What to produce ▸
Please report each line of the data below that contains "bridge".

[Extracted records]
____
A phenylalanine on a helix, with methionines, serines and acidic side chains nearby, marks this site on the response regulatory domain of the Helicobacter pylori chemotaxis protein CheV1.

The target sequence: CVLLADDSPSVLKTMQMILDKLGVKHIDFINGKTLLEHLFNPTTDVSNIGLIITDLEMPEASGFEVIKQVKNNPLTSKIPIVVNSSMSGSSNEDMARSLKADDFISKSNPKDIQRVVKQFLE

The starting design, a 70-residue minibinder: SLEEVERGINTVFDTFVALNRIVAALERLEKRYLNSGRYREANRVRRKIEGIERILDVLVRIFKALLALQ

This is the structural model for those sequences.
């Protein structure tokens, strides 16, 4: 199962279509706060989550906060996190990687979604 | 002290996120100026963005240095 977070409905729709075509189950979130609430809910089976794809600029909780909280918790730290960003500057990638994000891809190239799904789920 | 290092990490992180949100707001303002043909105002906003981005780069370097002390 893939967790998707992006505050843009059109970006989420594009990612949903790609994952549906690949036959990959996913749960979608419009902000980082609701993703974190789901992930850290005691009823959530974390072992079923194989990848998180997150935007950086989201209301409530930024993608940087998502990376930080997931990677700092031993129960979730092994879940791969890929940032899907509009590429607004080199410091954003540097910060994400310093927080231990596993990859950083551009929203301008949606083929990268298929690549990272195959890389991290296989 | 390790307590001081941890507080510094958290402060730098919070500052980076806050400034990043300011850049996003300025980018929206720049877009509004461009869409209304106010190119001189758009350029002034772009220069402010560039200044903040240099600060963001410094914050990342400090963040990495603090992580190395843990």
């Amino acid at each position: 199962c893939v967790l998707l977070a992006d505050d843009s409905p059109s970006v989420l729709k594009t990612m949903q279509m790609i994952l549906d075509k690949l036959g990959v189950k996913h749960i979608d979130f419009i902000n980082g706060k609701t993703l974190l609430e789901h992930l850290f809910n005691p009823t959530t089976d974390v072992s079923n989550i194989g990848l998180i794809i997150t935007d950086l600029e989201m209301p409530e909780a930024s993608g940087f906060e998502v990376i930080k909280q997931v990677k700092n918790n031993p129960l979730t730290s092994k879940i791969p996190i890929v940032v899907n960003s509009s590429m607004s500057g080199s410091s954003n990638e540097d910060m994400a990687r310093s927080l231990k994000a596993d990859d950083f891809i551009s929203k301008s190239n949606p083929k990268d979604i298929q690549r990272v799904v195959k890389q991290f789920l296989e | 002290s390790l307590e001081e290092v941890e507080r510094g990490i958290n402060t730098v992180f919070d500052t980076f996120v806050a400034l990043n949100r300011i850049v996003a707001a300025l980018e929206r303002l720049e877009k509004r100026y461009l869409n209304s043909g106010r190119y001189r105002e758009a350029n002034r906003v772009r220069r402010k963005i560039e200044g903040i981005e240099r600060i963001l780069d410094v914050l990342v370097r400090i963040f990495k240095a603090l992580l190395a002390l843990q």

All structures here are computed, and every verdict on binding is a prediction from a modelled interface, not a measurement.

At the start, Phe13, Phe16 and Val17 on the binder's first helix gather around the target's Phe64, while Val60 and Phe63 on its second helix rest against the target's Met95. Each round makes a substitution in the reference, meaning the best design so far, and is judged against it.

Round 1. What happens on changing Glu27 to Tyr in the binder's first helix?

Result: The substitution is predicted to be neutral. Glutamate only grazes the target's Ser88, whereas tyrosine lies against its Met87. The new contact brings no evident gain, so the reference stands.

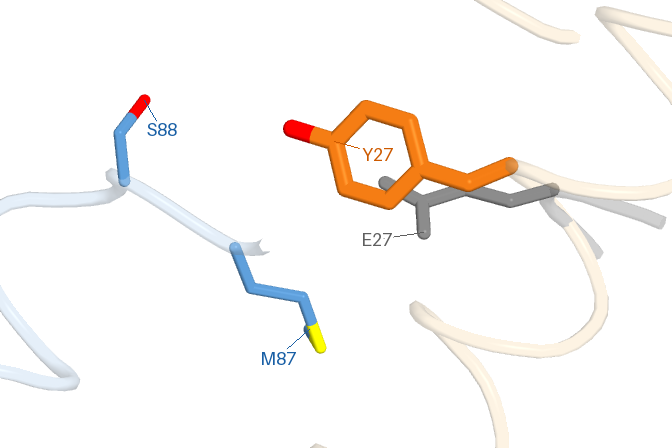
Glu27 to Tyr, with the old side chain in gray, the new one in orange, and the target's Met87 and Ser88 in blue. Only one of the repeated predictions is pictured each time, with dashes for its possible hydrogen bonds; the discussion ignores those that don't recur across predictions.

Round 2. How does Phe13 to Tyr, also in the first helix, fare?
____
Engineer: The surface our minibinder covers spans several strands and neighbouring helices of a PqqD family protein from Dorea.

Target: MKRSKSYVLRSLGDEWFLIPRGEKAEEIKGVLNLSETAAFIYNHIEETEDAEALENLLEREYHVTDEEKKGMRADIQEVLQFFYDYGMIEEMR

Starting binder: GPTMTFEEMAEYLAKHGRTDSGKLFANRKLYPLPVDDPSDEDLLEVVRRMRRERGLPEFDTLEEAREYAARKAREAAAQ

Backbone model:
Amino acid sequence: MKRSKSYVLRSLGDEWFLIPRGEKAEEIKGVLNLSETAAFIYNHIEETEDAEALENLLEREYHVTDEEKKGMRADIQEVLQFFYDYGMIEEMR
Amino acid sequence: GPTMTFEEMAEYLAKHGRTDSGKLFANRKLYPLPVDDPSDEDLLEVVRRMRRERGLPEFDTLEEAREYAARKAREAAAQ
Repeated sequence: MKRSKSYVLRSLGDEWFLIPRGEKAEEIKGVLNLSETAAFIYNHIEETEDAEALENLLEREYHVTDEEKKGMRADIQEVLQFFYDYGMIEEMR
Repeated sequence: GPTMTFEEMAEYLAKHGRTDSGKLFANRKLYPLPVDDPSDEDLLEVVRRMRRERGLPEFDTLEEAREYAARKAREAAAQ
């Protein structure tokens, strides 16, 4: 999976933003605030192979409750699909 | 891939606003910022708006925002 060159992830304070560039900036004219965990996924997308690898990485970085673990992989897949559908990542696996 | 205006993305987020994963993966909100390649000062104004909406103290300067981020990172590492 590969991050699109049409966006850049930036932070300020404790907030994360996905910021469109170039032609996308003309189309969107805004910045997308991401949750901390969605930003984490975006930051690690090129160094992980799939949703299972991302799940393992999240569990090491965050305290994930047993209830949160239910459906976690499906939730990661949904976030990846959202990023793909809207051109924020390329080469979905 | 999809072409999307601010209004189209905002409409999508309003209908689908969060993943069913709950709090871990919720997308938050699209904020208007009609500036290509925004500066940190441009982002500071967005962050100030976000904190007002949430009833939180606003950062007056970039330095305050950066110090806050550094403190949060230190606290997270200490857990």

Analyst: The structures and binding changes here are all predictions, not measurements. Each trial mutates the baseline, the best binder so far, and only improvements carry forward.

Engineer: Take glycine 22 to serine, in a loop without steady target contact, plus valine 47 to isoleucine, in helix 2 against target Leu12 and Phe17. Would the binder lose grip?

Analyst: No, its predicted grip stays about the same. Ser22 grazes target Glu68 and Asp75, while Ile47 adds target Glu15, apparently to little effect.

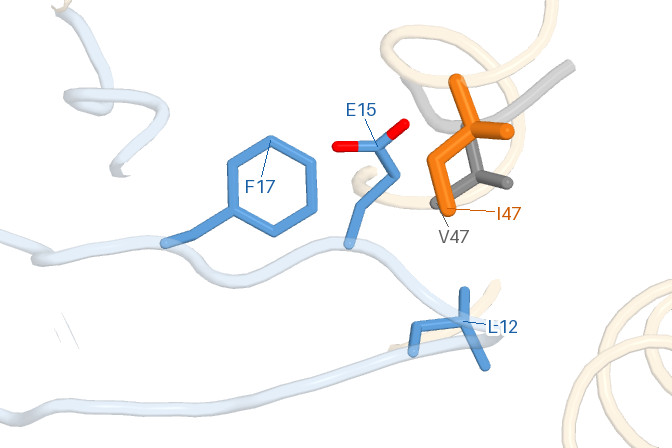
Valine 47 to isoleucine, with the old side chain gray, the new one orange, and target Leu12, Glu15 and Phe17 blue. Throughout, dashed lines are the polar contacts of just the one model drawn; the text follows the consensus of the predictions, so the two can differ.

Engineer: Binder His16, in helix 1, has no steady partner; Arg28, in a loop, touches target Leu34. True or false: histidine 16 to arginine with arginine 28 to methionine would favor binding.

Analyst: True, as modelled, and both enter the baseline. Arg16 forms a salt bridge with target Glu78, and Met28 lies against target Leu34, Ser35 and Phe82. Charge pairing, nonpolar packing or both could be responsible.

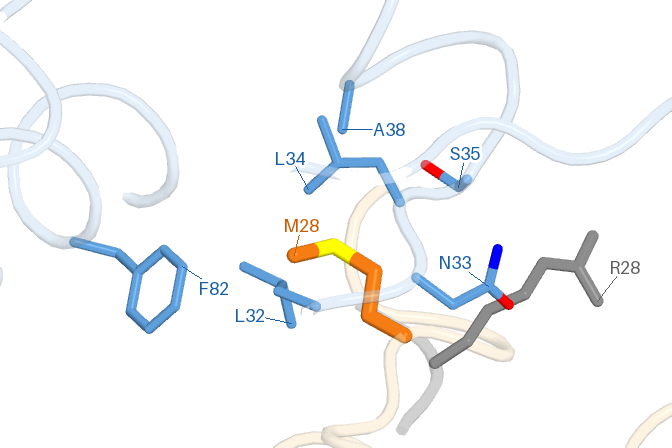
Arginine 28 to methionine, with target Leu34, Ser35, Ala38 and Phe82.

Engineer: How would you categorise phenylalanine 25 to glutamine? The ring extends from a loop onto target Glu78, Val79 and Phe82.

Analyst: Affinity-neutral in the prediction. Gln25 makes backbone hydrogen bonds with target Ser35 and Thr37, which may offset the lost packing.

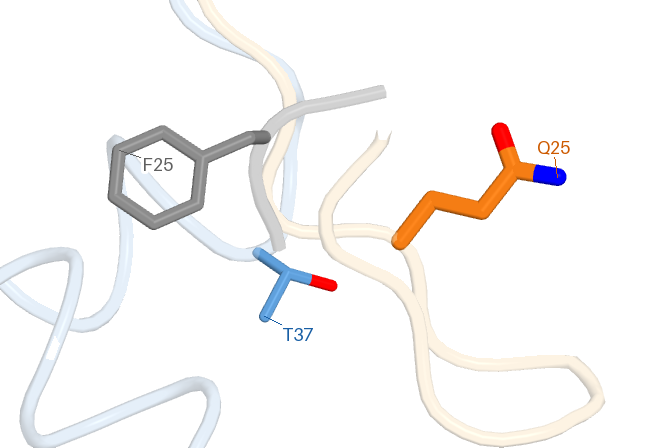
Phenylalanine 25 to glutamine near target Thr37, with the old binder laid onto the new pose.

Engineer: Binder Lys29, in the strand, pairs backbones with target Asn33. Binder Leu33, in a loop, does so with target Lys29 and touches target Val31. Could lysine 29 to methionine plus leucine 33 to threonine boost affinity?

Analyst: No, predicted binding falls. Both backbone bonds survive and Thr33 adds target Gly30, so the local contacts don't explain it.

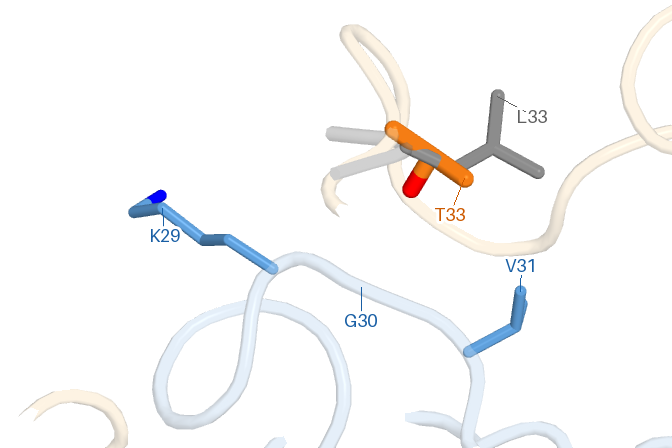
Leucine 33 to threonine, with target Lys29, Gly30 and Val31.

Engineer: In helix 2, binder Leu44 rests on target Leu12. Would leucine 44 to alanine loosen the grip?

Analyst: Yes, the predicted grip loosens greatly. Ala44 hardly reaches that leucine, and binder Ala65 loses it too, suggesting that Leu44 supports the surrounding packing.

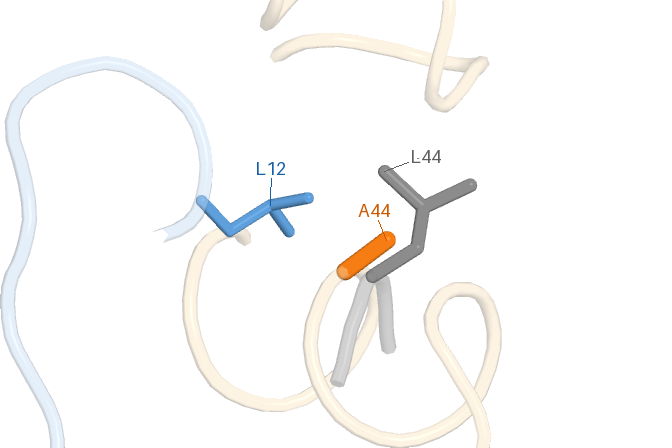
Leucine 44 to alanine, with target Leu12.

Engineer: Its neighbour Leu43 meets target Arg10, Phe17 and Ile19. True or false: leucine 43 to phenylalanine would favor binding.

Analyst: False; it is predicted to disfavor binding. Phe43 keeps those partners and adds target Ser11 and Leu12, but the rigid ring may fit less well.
____
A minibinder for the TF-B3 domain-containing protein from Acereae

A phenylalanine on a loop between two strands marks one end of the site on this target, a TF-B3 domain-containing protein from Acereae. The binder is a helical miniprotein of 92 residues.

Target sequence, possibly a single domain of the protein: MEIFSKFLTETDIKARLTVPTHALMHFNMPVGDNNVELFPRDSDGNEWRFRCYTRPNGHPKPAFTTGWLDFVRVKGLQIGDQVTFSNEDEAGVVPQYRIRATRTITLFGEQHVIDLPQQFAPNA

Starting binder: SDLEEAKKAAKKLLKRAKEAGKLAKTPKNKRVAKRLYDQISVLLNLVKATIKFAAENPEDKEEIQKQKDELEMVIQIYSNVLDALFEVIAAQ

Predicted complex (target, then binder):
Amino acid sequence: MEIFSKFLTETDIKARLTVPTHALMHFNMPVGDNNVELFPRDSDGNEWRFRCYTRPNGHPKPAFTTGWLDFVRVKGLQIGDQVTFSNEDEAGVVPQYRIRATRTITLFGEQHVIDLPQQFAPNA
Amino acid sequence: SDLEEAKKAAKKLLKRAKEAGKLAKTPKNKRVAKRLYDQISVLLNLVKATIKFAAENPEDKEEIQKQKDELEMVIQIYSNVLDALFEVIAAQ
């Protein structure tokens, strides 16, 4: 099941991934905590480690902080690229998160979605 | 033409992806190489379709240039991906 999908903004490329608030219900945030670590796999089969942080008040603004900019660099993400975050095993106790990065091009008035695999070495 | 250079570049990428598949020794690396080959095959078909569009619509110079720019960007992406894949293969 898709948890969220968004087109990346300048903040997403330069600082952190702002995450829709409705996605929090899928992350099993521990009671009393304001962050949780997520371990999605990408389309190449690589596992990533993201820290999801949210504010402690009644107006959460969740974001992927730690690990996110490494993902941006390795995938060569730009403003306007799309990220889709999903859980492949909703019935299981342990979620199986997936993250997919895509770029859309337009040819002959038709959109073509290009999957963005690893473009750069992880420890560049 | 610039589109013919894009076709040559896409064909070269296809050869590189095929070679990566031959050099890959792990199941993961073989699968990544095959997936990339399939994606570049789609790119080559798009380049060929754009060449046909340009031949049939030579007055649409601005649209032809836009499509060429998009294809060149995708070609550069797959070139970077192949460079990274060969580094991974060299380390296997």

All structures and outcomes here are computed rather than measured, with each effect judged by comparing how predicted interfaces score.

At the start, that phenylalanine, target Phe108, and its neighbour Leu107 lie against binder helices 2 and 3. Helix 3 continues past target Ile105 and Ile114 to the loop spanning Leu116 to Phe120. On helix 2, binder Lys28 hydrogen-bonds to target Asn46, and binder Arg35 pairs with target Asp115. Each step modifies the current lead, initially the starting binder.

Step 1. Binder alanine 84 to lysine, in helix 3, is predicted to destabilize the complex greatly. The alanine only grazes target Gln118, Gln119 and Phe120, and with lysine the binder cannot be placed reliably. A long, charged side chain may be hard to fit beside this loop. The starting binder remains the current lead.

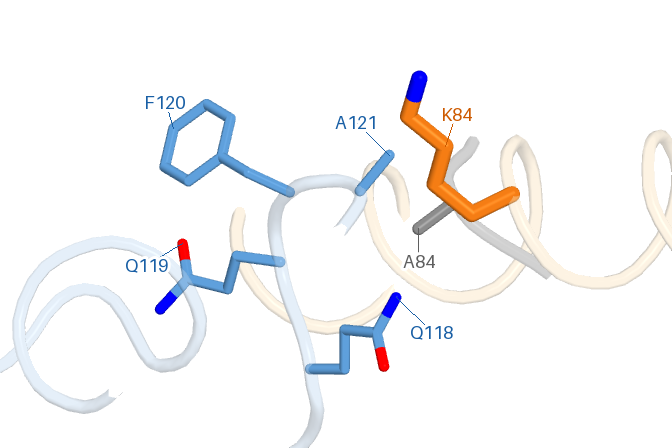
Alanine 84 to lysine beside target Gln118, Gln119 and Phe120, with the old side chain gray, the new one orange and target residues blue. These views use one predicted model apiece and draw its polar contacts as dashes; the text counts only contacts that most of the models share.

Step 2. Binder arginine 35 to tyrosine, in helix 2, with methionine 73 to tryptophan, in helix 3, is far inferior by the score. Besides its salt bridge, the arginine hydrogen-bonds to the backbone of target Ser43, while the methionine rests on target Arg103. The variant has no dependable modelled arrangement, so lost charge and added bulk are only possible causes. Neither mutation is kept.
____
Response to the exercise ▸
Analyst: True, as modelled, and both enter the baseline. Arg16 forms a salt bridge with target Glu78, and Met28 lies against target Leu34, Ser35 and Phe82. Charge pairing, nonpolar packing or both could be responsible.
Step 2. Binder arginine 35 to tyrosine, in helix 2, with methionine 73 to tryptophan, in helix 3, is far inferior by the score. Besides its salt bridge, the arginine hydrogen-bonds to the backbone of target Ser43, while the methionine rests on target Arg103. The variant has no dependable modelled arrangement, so lost charge and added bulk are only possible causes. Neither mutation is kept.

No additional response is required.